アムウェイが是正策、カギ握る「紹介カード」

    特定商取引法違反による処分期間を終えて新規勧誘、契約締結業務を再開した日本アムウェイが従来のルールを大きく見直し、 自主規制の強化を図った。処分で認定された違法行為の排除等を目的に、会員による説明の前に被勧誘者の同意をオンラインで得る手続きや、 入会の形式を愛用会員に限り、最低20日経過しないとビジネス会員に移行できない仕組みを導入。今後は、 これら取り組みが再発防止にどれだけの効果をあげるのかが問われてくる。
 通常業務を再開した4月14日、同社は「新アムウェイ登録制度」と呼ぶルールの運用を開始。従来の勧誘・登録プロセスとの違いは、 被勧誘者に対する「アムウェイご紹介カード」の提示と説明を受けることへの同意の取得、「プライムカスタマー」 限定の申込の受付と登録から20日以上経過後の「ABO」移行、会社による概要書面の直接送付などとなる。
 このうち「アムウェイご紹介カード」は、処分で認定された勧誘目的等不明示、 公衆の出入りする場所以外の場所での勧誘という2つの違法行為の再発を防ぐ上で重要なカギを握る。
 カードは、スマートフォン等で表示するデジタル形式で、そのシェアリンクをSNSや電子メールなどで被勧誘者に送信。 リンクを辿ってカードにアクセスしてもらい、会員から製品等について説明を受けることの同意欄へのチェックと、 被勧誘者自身の氏名の入力を行ってもらう。同意を得たことの確実性・証拠性を高めるため、紙媒体のカードは採用していない (会員の強い要望がある場合は紙のカードも提供)。
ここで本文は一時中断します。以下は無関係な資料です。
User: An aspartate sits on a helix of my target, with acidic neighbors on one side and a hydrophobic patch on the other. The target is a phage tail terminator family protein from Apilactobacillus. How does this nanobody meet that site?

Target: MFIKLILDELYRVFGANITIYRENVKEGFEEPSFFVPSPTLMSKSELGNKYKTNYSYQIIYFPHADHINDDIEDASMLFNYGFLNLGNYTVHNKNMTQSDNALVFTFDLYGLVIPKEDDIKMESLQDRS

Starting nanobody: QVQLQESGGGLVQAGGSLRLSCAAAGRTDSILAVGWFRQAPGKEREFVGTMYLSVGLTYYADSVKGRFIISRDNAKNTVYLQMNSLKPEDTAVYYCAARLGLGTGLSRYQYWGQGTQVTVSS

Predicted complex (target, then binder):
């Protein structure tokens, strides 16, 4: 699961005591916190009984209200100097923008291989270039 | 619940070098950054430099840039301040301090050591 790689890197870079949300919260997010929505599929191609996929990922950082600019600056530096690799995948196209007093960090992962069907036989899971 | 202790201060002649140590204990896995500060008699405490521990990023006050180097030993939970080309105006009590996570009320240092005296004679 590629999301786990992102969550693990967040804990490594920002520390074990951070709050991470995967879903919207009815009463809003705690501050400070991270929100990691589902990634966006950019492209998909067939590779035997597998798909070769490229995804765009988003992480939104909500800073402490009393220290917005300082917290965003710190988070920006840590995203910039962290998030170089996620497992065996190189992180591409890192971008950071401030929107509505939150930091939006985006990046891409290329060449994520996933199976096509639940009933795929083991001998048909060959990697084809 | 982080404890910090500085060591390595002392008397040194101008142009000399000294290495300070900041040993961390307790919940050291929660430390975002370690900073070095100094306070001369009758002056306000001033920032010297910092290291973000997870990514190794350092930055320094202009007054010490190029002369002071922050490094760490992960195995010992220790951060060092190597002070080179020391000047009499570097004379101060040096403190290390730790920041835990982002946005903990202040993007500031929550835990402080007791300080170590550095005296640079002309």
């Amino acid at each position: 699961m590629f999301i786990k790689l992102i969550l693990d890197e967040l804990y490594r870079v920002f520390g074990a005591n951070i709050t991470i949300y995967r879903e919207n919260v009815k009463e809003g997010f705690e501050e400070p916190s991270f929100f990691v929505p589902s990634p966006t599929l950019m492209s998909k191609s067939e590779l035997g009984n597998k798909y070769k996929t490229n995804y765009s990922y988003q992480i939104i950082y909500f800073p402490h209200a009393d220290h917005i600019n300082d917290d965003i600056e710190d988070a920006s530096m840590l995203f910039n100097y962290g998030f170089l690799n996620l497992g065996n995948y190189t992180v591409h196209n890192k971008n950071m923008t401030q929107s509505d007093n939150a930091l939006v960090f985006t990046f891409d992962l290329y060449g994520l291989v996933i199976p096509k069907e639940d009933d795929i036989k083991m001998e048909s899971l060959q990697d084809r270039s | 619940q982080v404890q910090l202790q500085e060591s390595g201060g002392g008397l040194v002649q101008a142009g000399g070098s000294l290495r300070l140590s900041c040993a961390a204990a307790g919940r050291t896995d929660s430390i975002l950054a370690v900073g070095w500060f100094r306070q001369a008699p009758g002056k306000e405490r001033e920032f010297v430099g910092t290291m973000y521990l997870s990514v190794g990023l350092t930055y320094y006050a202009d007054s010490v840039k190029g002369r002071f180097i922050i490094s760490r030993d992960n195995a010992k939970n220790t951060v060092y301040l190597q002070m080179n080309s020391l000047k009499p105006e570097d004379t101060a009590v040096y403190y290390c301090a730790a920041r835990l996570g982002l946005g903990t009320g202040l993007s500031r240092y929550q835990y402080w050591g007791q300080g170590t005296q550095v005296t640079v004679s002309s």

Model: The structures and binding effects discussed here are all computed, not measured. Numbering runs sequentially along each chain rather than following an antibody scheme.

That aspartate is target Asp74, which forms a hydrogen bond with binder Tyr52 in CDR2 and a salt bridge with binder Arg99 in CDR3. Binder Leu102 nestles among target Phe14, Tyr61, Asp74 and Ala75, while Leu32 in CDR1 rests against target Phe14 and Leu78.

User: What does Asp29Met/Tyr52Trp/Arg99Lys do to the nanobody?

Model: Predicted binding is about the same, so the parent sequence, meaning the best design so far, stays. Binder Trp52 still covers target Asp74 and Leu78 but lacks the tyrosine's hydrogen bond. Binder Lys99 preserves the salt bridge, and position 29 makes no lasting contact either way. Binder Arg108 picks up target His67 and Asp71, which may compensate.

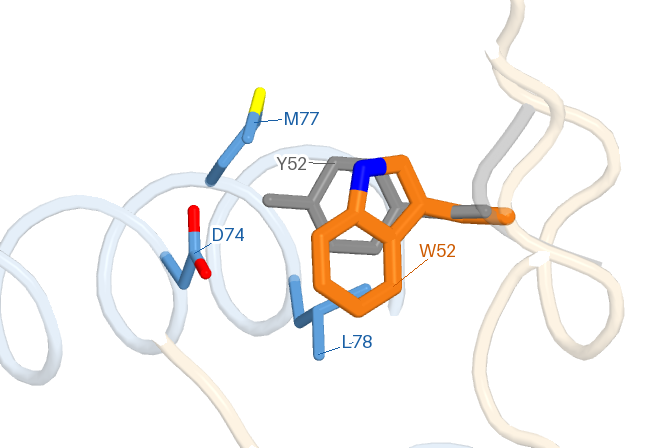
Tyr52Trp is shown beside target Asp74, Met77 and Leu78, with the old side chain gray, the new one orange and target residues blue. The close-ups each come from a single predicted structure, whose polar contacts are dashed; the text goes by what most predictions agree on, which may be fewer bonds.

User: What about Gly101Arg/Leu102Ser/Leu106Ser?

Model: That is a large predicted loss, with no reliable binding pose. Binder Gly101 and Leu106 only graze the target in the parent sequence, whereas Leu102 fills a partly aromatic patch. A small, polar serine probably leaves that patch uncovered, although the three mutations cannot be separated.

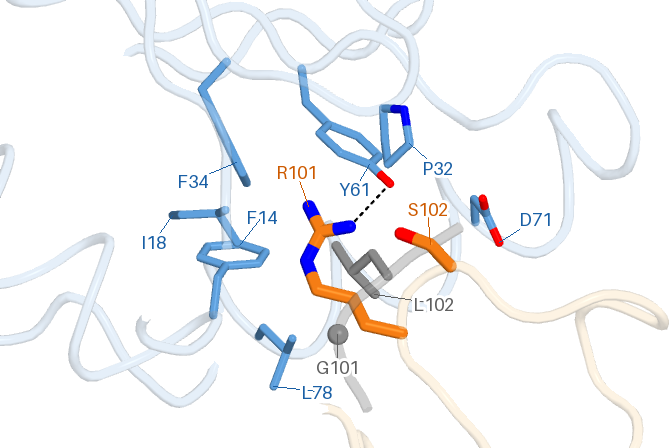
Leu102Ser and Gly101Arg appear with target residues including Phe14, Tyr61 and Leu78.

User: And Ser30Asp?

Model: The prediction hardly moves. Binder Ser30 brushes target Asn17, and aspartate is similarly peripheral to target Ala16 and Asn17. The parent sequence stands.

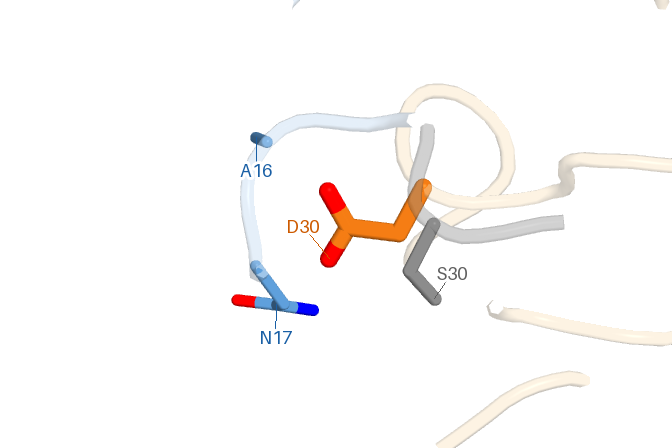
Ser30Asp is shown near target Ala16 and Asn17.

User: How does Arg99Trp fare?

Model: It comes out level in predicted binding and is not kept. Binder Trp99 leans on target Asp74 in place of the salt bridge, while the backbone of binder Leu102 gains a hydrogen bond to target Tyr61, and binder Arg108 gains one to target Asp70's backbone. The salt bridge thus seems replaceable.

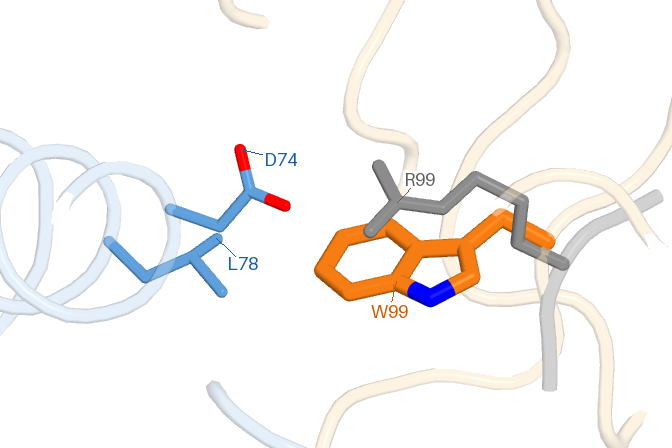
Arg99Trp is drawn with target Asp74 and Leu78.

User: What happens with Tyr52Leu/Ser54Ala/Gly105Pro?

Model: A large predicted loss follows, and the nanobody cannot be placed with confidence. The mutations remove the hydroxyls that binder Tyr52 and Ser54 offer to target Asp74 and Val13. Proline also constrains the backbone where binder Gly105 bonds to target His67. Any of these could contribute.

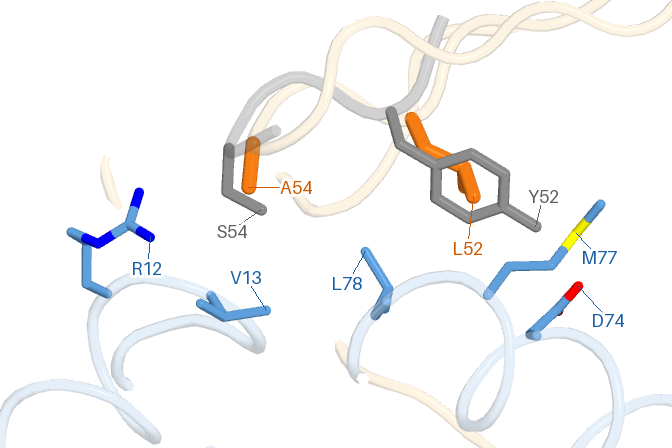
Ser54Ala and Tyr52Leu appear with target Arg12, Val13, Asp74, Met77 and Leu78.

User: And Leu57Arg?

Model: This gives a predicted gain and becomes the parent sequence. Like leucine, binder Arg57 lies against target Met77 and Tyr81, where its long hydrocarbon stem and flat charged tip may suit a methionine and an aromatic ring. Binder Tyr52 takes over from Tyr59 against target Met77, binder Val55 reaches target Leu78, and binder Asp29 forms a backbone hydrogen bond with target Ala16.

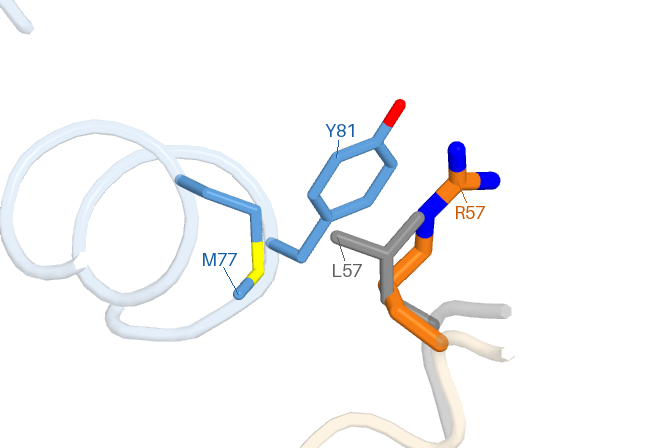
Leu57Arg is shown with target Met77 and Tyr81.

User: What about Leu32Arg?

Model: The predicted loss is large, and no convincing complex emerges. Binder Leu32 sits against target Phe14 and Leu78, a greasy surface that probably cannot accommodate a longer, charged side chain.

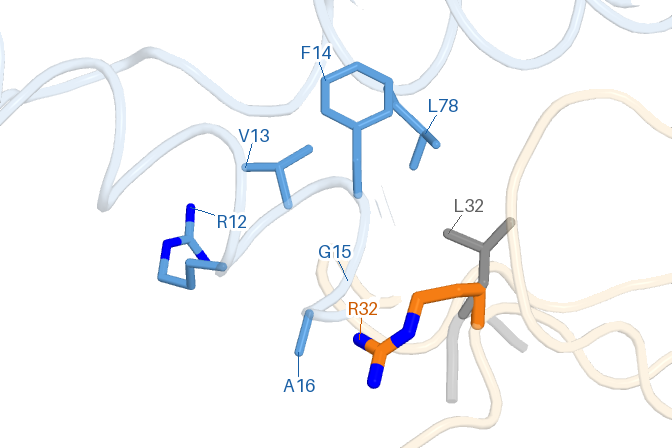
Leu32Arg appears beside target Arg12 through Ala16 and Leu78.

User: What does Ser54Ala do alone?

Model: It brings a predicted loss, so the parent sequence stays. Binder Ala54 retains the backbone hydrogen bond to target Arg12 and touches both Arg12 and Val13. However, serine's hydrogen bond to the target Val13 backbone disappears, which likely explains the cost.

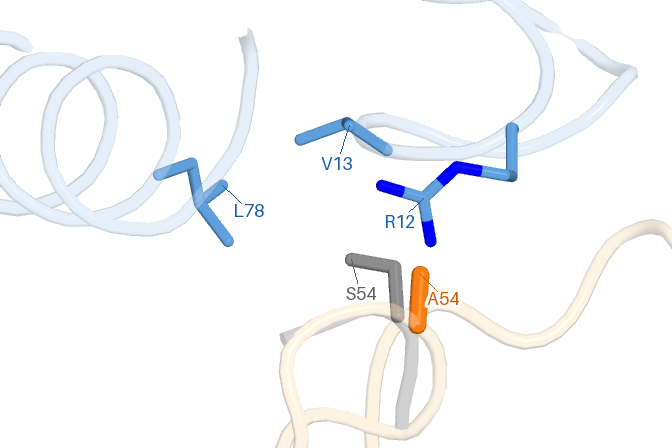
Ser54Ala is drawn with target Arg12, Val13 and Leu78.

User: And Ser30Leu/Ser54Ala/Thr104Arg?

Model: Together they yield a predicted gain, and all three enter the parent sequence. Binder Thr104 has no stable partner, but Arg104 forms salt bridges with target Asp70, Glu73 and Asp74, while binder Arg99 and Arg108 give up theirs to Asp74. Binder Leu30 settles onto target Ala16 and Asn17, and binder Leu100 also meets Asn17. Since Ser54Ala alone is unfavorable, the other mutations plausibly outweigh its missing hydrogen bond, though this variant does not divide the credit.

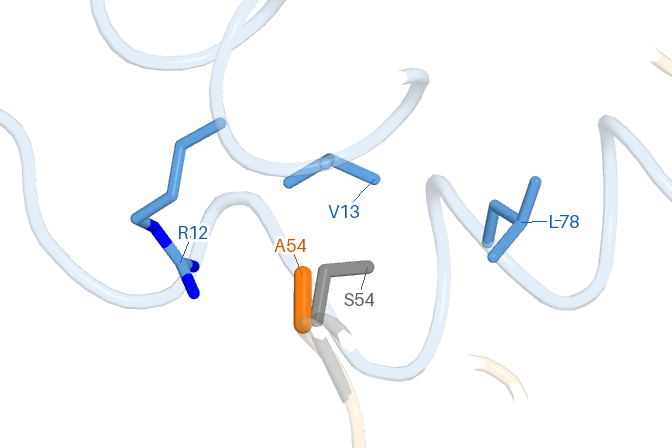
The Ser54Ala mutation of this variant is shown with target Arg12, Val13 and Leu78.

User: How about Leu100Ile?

 例えば、電話で「いい話がある」としか告げずにアポイントを取り、会った際に連鎖販売登録を勧誘すれば、目的不明示違反に抵触し得る。 その勧誘の場が公衆の出入りのないスペースなら、刑事罰の可能性まで浮上してくる。
 このようなリスクを排除するには、電話の段階で「アムウェイご紹介カード」のシェアリンクを送信し、 同意を得た上で約束した日に会うといった手続きがベターとなってくるはずだろう。対面したその場で、 説明を始める直前にカードを介して同意を得ようとしても、「そのような目的であれば来なかったのに……」といった反応を生じかねない。
 昨年の処分では、SNSでつながり、女子会と称する食事会を口実に呼び出した被勧誘者に対して、食後に突然、勧誘を始めたという事例が含まれた。 これも、食事を始める前までに目的を明らかにしていなかった点を不明示と認定されている。新ルールの浸透を図る際は、 「アムウェイご紹介カード」をどのタイミングで活用するのが適切かという点も具体的に伝えていく必要があるのではないか。